◆ Work order ◆
Within the records below, how many lines contain "target"? The answer is that number alone.

BEGIN The input

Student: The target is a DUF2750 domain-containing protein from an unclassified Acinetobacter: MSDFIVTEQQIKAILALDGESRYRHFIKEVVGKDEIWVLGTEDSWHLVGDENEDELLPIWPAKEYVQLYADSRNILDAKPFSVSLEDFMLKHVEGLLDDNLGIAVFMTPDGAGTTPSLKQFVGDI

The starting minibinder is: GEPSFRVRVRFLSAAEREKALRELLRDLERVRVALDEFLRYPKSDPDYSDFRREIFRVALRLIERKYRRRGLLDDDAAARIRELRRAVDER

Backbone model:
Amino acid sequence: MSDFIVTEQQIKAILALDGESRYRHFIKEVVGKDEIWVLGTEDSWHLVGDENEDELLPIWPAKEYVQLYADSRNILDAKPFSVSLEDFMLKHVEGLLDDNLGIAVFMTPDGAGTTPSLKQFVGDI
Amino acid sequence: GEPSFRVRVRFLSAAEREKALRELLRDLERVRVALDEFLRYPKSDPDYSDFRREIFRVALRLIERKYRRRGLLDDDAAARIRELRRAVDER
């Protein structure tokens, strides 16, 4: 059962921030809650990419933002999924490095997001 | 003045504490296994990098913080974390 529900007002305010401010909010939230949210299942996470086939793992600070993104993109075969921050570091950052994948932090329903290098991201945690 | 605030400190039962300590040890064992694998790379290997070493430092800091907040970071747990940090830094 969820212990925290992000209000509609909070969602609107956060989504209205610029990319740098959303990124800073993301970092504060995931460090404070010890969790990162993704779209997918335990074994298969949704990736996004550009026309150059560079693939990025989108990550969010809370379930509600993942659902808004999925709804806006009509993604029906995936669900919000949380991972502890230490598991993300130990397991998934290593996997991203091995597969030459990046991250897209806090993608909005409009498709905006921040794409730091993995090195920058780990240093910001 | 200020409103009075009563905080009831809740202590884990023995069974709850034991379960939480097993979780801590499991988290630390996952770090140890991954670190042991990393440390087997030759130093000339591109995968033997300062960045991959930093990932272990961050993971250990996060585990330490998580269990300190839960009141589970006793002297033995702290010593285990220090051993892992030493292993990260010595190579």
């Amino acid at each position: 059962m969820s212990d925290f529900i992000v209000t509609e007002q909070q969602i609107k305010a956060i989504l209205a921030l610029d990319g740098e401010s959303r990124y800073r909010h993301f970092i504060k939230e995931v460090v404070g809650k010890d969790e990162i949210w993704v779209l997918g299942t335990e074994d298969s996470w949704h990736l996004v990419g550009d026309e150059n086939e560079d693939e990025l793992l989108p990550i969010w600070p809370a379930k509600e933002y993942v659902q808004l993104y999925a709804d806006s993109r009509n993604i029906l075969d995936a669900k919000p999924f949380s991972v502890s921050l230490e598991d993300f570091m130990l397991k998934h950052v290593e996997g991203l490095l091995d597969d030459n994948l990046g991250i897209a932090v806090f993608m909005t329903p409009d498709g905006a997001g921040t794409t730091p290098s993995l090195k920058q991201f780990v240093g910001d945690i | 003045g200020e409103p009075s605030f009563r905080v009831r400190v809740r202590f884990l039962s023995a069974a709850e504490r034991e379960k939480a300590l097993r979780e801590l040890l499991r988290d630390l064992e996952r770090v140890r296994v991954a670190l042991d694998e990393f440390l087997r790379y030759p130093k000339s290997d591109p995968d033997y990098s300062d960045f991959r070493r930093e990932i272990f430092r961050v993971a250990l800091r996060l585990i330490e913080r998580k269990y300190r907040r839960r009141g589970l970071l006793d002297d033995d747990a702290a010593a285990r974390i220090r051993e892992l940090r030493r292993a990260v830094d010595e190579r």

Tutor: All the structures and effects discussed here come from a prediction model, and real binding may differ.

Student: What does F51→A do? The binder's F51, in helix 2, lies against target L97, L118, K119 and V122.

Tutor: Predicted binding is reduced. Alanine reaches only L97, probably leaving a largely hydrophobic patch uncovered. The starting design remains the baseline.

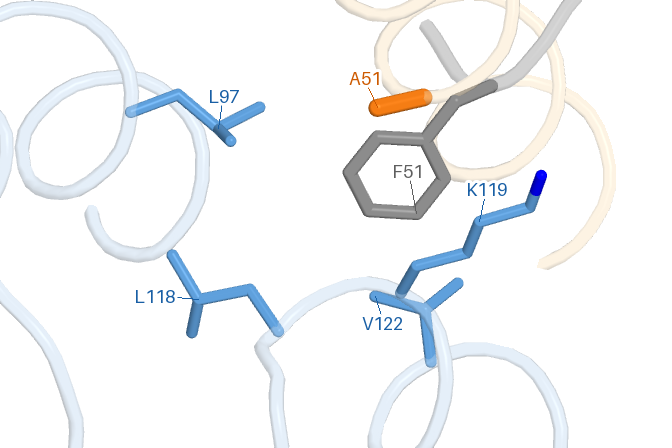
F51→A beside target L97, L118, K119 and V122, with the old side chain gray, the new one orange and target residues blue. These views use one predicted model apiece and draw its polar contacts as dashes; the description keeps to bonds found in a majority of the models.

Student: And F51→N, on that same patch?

END The input

◆ Result for this exercise ◆
3